Wnt/β-catenin signaling is hyperactivated in systemic sclerosis and induces Smad-dependent fibrotic responses in mesenchymal cells
Article first published online: 27 JUL 2012
Copyright © 2012 by the American College of Rheumatology
Arthritis & Rheumatism
Volume 64, Issue 8, pages 2734–2745, August 2012
How to Cite
Wei, J., Fang, F., Lam, A. P., Sargent, J. L., Hamburg, E., Hinchcliff, M. E., Gottardi, C. J., Atit, R., Whitfield, M. L. and Varga, J. (2012), Wnt/β-catenin signaling is hyperactivated in systemic sclerosis and induces Smad-dependent fibrotic responses in mesenchymal cells. Arthritis & Rheumatism, 64: 2734–2745. doi: 10.1002/art.34424
- Issue published online: 27 JUL 2012
- Article first published online: 27 JUL 2012
- Accepted manuscript online: 10 FEB 2012 04:39PM EST
- Manuscript Accepted: 2 FEB 2012
- Manuscript Received: 8 SEP 2011
- NIH. Grant Number: AR-42309
- Scleroderma Research Foundation
Fibrosis in human diseases and animal models is associated with aberrant Wnt/β-catenin pathway activation. The aim of this study was to characterize the regulation, activity, mechanism of action, and significance of Wnt/β-catenin signaling in the context of systemic sclerosis (SSc).

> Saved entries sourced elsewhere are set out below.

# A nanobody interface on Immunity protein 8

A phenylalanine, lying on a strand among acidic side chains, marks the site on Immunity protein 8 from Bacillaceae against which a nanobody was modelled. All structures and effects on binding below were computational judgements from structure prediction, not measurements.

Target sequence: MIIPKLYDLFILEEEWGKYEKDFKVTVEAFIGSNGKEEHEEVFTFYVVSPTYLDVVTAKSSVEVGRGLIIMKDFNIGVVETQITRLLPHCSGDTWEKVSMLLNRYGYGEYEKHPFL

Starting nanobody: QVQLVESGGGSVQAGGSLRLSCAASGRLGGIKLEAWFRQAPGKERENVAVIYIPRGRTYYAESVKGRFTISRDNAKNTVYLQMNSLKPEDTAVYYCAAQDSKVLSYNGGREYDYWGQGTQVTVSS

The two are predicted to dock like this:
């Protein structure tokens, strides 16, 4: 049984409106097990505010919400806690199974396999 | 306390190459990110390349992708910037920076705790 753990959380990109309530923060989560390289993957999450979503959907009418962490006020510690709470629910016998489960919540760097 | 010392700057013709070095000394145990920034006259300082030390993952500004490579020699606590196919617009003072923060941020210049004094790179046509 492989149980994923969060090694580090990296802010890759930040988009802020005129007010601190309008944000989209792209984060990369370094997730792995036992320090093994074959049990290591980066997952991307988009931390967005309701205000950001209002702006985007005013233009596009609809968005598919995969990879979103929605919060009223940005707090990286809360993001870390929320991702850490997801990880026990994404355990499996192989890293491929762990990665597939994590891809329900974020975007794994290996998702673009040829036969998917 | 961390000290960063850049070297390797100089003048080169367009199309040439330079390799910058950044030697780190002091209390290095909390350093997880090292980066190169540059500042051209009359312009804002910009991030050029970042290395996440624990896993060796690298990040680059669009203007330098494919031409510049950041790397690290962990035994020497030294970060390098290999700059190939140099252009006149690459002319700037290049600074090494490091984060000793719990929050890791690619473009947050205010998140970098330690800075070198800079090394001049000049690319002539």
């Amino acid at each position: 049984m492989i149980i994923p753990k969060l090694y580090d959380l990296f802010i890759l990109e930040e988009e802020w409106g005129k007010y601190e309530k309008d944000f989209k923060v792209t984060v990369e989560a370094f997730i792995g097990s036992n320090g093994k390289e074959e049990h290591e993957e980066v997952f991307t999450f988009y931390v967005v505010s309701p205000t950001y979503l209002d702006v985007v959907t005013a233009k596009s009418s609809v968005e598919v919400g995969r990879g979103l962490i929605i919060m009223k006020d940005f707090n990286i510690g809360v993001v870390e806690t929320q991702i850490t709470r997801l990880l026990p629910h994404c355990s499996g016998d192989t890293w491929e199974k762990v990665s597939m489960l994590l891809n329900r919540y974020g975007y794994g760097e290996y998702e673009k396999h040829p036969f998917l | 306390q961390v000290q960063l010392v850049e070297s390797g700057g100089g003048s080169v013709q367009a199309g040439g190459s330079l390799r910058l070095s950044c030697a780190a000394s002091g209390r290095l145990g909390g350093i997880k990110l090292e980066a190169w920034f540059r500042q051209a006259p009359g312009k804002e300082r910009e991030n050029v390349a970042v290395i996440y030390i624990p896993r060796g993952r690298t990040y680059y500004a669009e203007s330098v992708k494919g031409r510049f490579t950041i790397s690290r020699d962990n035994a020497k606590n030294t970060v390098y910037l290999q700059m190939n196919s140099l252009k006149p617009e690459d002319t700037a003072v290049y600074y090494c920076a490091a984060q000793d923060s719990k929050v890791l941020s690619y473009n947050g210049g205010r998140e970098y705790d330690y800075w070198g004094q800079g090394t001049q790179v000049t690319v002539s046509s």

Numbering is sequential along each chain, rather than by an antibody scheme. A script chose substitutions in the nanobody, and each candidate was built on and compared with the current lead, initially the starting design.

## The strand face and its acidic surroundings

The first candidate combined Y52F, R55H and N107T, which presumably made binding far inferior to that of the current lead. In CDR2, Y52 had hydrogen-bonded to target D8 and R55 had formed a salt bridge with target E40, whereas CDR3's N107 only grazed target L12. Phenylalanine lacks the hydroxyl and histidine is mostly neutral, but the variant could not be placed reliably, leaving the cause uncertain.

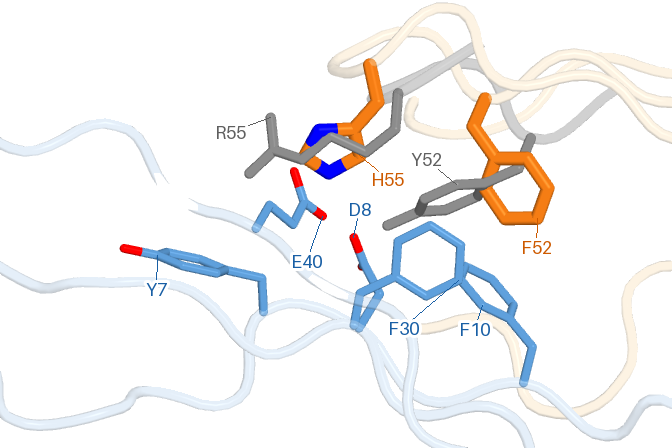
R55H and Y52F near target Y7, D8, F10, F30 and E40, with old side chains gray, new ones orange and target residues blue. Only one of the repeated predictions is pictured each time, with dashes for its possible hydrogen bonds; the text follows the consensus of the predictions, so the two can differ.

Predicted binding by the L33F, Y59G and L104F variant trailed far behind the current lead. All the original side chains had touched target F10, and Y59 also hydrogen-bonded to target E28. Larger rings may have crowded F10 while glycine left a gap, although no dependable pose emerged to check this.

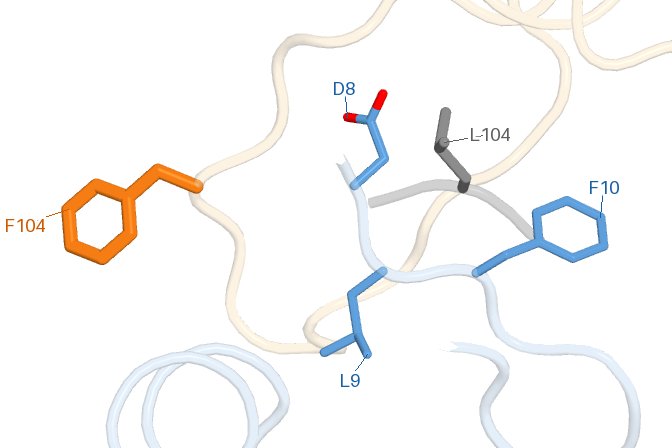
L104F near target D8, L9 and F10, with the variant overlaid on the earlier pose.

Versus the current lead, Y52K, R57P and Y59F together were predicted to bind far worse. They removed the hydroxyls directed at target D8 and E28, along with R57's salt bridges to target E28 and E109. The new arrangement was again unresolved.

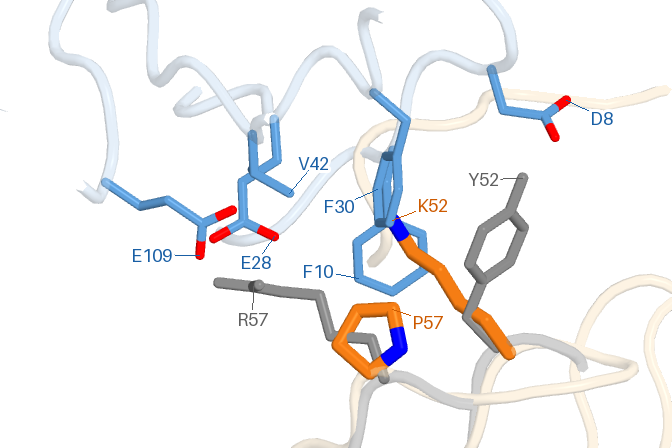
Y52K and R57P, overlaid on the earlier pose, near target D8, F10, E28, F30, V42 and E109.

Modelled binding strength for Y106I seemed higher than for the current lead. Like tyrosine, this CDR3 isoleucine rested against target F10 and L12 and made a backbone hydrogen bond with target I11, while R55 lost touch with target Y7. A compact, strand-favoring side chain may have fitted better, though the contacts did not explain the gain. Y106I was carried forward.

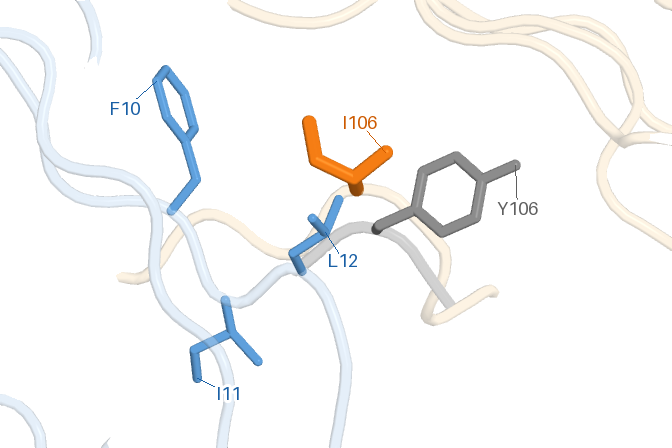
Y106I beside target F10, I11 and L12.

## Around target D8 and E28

The expression of Wnt signaling pathway components in SSc skin biopsy specimens was analyzed. The regulation of profibrotic responses by canonical Wnt/β-catenin was examined in explanted human mesenchymal cells. Fibrotic responses were studied using proliferation, migration, and gel contraction assays. The cell fate specification of subcutaneous preadipocytes by canonical Wnt signaling was evaluated.
Analysis of published genome-wide expression data revealed elevated expression of the Wnt receptor FZD2 and the Wnt target LEF1 and decreased expression of Wnt antagonists DKK2 and WIF1 in skin biopsy specimens from subsets of patients with diffuse cutaneous SSc compared to the other distinct subsets. Immunohistochemical analysis showed increased nuclear β-catenin expression in these biopsy specimens. In vitro, Wnt-3a induced β-catenin activation, stimulated fibroblast proliferation and migration, collagen gel contraction, and myofibroblast differentiation, and enhanced profibrotic gene expression. Genetic and pharmacologic approaches were used to demonstrate that these profibrotic responses involved autocrine transforming growth factor β signaling via Smads. In contrast, in explanted subcutaneous preadipocytes, Wnt-3a repressed adipogenesis and promoted myofibroblast differentiation.
Canonical Wnt signaling was hyperactivated in SSc skin biopsy specimens. In explanted mesenchymal cells, Wnt-3a stimulated fibrogenic responses while suppressing adipogenesis. Taken together, these results indicate that Wnts have potent profibrotic effects, and that canonical Wnt signaling plays an important role in the pathogenesis of fibrosis and lipoatrophy in SSc.